For me, I love this play on reality. I think that this challenges the novel and explores the possibilities of combining fiction and reality in ways that we have never seen before. It doesn’t diminish the worth of the novel in any way. Rather, it’s the authors’s attempt to express themselves and their creativity and vision in ways they see fit. And Peter Høeg does this so very well in De måske egnede (which by the way is a much more appropriate title than the English Borderliners since the Danish title plays on Darwin’s expression of ‘survival of the fittest’.

  • Title: De måske egnede (Title in English: Borderliners)
  • Author: Peter Høeg
  • Publisher: Gyldendals Bogklubber
  • Year: 1993
  • Pages: 277
  • Source: Own Collection
  • Stars: 4 stars out of 5

4 thoughts on “Peter Høeg: De måske egnede (Title in English: Borderliners) (review)

    • I’ve read Smilla years ago but with a huge break in the middle so I didn’t like it much. Borderliners/De måske egnede is such a great novel that I’m considering reading more from Høeg – I’m probably going to try Smilla again and maybe his newest novel as well (It’s called Elefantpassernes børn – I’m not sure if it has been translated to English yet …).

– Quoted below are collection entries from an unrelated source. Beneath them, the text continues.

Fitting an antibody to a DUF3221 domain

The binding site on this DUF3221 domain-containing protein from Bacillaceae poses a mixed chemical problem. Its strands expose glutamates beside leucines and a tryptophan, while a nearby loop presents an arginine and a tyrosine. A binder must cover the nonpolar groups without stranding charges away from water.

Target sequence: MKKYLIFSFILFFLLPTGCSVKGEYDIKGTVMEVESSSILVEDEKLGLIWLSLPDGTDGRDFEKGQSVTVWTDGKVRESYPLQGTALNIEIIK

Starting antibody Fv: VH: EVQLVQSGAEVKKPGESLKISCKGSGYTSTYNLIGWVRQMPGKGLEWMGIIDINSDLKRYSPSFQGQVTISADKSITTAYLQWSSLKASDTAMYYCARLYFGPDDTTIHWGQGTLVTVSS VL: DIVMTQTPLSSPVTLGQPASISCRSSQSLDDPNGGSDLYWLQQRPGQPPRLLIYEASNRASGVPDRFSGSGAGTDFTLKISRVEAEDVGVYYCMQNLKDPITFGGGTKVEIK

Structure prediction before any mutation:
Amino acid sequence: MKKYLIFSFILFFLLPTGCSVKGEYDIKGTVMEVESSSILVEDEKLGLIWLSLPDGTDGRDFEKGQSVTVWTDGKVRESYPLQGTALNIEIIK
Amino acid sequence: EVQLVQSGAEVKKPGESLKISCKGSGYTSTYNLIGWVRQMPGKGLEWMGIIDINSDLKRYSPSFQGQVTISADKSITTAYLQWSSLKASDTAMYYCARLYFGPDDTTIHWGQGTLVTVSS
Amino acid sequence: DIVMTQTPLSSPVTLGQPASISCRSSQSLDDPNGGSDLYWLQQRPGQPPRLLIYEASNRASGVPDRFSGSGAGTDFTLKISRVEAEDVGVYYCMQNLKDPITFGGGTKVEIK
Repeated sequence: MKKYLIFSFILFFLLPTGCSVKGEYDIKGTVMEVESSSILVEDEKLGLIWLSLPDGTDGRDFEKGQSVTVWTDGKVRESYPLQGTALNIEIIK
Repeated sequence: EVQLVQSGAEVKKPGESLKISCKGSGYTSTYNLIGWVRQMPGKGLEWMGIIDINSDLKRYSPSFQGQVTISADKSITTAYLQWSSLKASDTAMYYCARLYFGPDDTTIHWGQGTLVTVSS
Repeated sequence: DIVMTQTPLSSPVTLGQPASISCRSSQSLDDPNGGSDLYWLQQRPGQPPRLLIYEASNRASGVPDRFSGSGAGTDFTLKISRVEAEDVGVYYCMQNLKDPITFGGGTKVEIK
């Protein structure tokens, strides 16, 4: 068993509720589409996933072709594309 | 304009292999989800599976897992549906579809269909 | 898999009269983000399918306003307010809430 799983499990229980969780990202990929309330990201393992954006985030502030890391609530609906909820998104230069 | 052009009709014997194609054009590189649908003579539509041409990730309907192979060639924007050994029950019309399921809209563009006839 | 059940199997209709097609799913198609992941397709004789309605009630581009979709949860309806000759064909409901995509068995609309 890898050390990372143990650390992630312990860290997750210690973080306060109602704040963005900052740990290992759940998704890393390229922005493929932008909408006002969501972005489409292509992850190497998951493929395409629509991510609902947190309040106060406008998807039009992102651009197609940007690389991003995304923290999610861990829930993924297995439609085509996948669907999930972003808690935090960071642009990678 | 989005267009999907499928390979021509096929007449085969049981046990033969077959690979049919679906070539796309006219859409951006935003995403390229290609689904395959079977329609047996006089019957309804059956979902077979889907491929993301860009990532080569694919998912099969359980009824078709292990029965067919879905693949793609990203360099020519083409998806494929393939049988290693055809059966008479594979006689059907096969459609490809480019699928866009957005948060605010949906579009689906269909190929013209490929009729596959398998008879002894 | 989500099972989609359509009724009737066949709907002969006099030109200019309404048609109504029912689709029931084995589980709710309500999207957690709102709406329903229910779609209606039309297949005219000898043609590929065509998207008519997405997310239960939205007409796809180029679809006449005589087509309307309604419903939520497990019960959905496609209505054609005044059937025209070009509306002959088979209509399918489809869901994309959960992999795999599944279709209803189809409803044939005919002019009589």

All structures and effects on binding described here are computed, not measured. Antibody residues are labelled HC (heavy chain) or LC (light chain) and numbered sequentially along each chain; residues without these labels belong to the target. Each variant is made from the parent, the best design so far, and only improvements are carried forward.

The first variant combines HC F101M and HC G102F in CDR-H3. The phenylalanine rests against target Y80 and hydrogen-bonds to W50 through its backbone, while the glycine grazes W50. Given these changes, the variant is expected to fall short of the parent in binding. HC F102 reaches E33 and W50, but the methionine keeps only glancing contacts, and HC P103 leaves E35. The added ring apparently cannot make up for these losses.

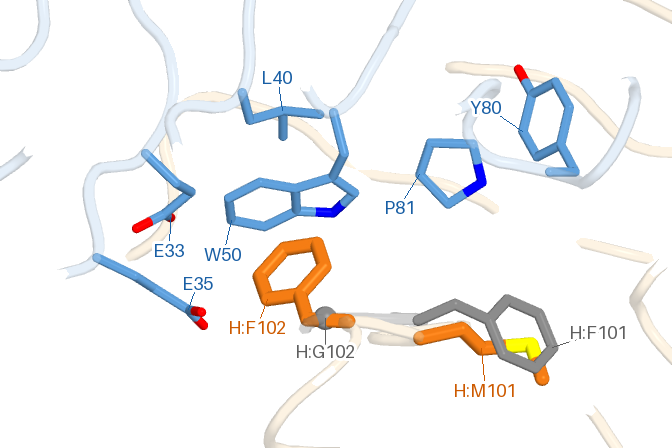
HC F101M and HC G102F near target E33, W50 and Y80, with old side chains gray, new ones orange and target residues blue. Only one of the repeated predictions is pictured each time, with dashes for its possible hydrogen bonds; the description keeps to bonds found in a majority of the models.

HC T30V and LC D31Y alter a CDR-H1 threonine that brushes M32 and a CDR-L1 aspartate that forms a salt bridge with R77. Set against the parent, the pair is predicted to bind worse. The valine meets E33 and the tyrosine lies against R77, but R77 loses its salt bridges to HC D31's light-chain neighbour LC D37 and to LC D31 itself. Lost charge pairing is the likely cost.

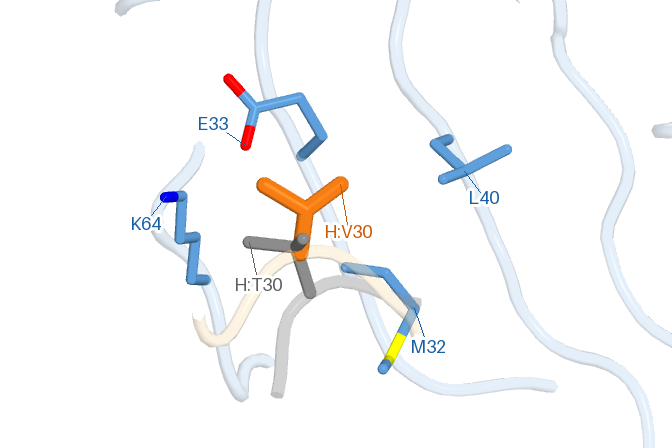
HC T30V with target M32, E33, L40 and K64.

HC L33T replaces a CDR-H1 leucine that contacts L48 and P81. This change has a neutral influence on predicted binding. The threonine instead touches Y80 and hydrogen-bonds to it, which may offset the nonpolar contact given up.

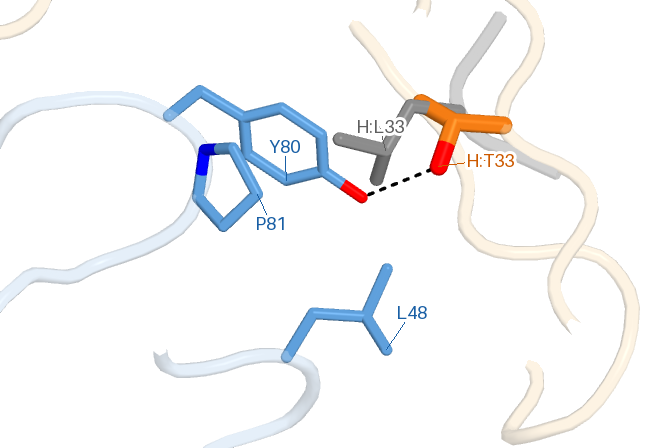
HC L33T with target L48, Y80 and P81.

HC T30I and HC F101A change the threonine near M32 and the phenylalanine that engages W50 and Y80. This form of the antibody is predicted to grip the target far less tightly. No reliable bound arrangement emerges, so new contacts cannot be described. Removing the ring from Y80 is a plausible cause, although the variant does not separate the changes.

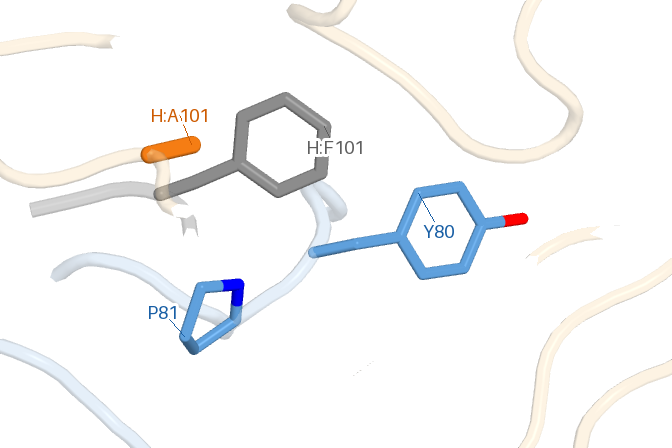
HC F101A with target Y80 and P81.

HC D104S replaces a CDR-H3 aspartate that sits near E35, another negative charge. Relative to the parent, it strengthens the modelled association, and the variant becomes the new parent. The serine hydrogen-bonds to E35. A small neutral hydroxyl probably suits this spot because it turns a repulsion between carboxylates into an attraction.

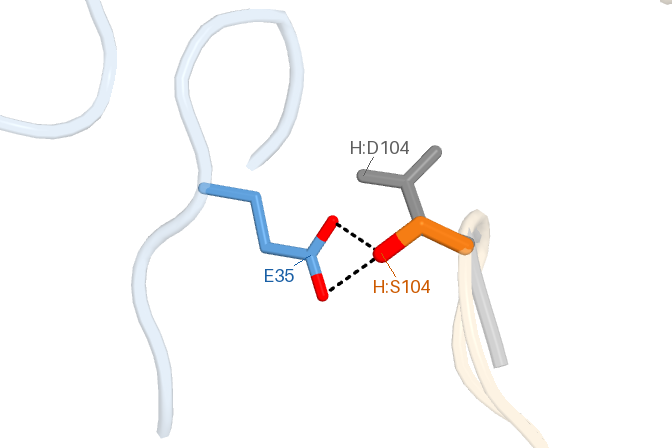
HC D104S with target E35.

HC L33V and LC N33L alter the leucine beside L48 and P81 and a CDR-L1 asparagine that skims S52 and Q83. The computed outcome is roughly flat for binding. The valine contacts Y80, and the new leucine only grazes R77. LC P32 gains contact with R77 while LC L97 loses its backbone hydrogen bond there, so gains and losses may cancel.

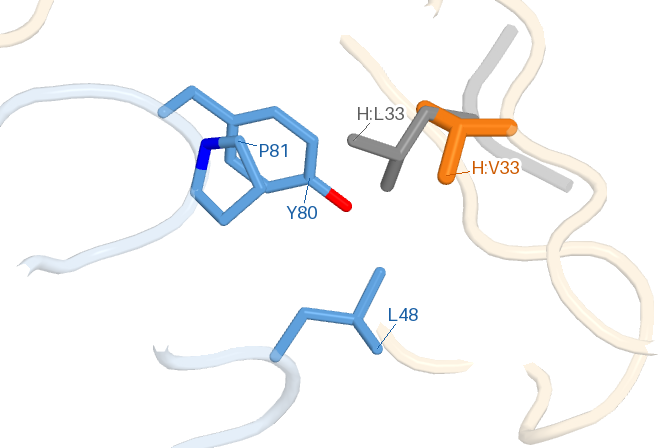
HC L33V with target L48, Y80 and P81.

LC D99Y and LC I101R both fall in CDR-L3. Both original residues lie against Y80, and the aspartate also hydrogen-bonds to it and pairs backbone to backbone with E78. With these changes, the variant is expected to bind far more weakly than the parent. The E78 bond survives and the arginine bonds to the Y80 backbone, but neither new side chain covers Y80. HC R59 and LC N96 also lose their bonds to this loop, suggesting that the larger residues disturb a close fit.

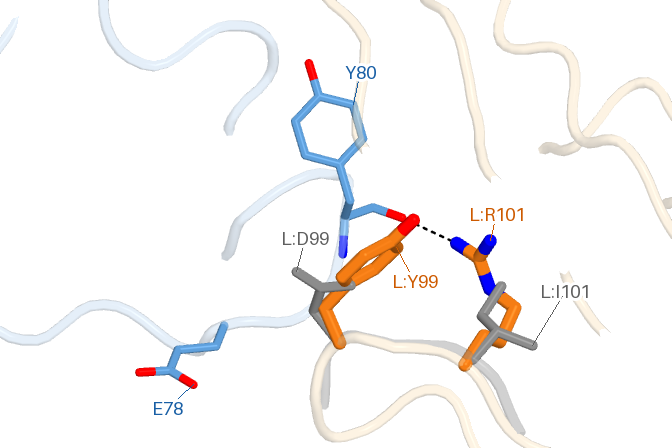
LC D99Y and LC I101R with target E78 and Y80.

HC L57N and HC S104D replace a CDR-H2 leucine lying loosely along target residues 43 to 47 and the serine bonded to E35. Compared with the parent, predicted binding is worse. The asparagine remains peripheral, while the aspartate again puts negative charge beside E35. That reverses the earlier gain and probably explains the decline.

      • Me too – I have started reading Smilla a couple of times but always put it down. Looking forward to Borderliners and maybe I will give Smilla another chance 🙂
        Thanks Christina!

  1. This is a great analysis, thank you! I’m currently re-reading De måske egnede (in the German translation), after having just re-read Smilla. Both books I had already read when they were rather new, in the late nineties. I loved them then, but I really wonder how much of them I understood then, when I was in my late teens. Now, I’m baffled and enchanted by their complexity and the many allusions and things to find between the lines.
    In the last paragraph you mention the original title is a play on “survival of the fittest”; I have been wondering what De måske egnede might translate to, but Danish is not a language I know, so I am just guessing a literal translation might come to something like “They might (be) fit(ting)”? Can somebody correct me please? Thank you!